:: Available data
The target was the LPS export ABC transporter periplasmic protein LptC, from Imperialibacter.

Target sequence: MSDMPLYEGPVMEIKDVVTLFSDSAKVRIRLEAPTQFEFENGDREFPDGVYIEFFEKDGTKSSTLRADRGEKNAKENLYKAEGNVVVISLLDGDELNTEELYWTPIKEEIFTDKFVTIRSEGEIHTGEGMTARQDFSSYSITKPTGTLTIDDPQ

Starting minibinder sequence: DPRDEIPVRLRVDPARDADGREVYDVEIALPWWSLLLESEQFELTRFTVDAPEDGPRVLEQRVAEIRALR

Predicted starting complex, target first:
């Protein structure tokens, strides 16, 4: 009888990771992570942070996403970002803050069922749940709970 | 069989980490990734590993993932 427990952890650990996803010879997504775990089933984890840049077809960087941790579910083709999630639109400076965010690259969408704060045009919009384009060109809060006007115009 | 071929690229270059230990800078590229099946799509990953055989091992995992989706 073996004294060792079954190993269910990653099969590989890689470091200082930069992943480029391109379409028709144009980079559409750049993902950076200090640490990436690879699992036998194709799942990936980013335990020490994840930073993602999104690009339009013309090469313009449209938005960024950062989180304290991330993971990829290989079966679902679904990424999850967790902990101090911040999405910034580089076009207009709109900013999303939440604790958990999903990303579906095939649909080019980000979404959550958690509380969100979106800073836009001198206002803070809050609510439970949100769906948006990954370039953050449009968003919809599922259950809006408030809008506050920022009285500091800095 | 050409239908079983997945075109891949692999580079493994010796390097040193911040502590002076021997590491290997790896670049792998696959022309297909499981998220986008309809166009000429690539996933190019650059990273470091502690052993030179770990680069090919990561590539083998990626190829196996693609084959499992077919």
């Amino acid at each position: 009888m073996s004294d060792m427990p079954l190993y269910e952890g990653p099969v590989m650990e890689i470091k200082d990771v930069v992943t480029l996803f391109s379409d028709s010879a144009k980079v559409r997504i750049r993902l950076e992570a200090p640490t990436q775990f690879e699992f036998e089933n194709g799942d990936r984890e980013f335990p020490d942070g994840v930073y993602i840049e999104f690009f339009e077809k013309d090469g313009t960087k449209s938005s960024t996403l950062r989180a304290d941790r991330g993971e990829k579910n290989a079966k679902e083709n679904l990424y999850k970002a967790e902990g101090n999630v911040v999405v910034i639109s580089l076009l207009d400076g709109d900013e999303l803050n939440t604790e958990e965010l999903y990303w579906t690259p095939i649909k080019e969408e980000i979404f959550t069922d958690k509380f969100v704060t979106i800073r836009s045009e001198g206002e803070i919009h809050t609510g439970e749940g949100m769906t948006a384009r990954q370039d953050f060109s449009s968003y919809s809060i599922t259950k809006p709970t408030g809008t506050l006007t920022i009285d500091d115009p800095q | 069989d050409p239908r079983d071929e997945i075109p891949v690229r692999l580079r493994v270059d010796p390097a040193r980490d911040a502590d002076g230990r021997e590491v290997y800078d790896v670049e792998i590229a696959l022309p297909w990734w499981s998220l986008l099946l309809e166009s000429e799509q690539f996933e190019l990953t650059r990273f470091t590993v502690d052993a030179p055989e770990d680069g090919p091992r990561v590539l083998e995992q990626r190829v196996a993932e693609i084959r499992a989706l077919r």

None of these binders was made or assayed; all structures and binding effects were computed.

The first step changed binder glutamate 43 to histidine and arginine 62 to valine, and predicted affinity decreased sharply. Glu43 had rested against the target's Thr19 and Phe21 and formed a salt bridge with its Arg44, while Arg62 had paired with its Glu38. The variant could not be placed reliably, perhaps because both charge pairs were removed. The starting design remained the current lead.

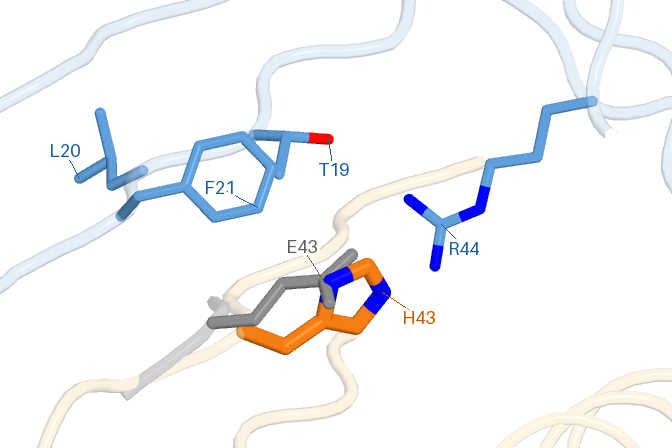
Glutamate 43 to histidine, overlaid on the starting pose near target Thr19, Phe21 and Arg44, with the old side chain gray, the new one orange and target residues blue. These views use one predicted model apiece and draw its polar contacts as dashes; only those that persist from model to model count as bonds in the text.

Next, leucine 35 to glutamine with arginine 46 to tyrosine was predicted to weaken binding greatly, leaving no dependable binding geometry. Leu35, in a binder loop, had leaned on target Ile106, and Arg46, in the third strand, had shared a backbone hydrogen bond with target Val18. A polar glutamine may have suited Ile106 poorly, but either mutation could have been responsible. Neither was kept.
::::
:: Available data
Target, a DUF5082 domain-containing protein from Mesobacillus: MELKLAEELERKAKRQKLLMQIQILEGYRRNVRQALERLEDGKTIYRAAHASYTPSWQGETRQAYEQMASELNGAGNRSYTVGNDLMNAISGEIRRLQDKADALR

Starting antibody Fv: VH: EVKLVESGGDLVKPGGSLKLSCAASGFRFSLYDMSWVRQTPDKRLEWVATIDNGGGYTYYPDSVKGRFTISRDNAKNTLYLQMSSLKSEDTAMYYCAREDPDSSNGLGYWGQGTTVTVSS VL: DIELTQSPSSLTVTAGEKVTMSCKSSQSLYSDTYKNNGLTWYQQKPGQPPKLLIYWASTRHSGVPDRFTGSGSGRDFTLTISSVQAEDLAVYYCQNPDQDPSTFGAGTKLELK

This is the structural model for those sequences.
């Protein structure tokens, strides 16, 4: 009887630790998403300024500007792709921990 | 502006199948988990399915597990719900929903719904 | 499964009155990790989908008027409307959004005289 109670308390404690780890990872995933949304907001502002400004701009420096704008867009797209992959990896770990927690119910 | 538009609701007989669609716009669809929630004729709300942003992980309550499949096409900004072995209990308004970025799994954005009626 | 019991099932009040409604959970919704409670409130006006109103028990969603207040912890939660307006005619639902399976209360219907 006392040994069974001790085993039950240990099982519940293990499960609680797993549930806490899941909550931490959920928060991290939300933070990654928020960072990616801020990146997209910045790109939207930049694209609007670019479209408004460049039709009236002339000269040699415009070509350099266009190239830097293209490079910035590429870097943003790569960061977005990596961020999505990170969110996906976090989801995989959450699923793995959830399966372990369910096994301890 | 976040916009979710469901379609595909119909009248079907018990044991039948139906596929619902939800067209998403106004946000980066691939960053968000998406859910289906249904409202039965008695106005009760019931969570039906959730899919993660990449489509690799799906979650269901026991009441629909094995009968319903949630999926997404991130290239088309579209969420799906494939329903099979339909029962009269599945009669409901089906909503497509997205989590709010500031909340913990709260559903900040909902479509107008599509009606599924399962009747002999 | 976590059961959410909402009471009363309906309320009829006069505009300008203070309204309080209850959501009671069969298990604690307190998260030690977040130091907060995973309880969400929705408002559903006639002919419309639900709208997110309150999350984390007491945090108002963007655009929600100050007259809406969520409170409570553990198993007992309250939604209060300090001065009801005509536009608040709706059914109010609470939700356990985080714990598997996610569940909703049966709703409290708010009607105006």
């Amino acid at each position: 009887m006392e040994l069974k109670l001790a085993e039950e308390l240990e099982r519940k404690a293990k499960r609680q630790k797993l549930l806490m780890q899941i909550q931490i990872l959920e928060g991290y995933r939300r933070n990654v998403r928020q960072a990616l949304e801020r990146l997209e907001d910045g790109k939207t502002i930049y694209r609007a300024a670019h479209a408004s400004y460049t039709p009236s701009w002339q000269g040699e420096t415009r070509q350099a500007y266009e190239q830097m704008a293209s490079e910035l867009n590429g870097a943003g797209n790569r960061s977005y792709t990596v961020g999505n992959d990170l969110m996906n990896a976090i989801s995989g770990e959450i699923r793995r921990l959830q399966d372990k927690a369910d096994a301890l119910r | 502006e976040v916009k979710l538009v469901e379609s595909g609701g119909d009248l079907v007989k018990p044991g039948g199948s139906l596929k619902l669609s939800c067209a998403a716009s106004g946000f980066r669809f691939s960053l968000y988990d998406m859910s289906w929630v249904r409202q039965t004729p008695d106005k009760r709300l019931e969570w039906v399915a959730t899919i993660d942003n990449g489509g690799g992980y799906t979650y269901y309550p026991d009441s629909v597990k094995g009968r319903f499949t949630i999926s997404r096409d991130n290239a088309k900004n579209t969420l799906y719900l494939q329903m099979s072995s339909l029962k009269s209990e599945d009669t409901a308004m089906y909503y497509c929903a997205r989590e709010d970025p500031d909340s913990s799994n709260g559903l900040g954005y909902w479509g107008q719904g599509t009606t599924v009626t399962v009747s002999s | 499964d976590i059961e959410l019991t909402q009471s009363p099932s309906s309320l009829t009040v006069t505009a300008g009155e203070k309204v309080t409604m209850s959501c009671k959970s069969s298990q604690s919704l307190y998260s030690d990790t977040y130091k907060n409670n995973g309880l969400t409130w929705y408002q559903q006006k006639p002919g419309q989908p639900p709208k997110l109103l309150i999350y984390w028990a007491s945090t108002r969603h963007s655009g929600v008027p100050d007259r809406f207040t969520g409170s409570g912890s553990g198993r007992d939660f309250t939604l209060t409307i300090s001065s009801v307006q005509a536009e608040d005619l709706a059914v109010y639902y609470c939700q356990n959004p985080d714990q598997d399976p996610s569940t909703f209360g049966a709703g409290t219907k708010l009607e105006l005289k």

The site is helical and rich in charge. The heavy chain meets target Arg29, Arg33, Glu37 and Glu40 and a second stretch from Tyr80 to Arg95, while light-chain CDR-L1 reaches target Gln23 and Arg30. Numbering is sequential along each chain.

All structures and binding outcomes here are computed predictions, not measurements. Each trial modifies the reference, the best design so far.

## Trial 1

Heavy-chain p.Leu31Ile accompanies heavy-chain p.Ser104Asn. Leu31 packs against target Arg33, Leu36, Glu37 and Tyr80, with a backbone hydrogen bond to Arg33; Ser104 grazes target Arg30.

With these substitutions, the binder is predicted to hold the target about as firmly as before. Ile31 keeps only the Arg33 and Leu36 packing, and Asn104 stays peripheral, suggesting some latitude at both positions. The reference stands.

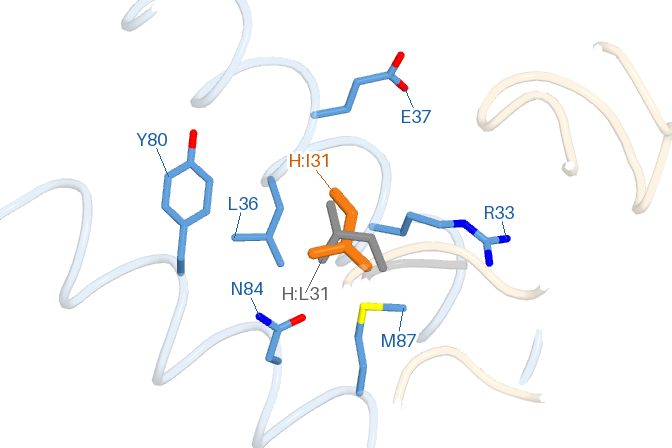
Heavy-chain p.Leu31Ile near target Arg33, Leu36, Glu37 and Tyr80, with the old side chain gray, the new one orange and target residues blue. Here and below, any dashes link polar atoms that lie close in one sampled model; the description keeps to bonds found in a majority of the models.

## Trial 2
::::
The task: Among the entries above, locate the line with "The first step" and the line with "Next, leucine 35". Give those two lines and all lines between them again, exactly, leaving out the pictures.

Output of the exercise:
The first step changed binder glutamate 43 to histidine and arginine 62 to valine, and predicted affinity decreased sharply. Glu43 had rested against the target's Thr19 and Phe21 and formed a salt bridge with its Arg44, while Arg62 had paired with its Glu38. The variant could not be placed reliably, perhaps because both charge pairs were removed. The starting design remained the current lead.

Glutamate 43 to histidine, overlaid on the starting pose near target Thr19, Phe21 and Arg44, with the old side chain gray, the new one orange and target residues blue. These views use one predicted model apiece and draw its polar contacts as dashes; only those that persist from model to model count as bonds in the text.

Next, leucine 35 to glutamine with arginine 46 to tyrosine was predicted to weaken binding greatly, leaving no dependable binding geometry. Leu35, in a binder loop, had leaned on target Ile106, and Arg46, in the third strand, had shared a backbone hydrogen bond with target Val18. A polar glutamine may have suited Ile106 poorly, but either mutation could have been responsible. Neither was kept.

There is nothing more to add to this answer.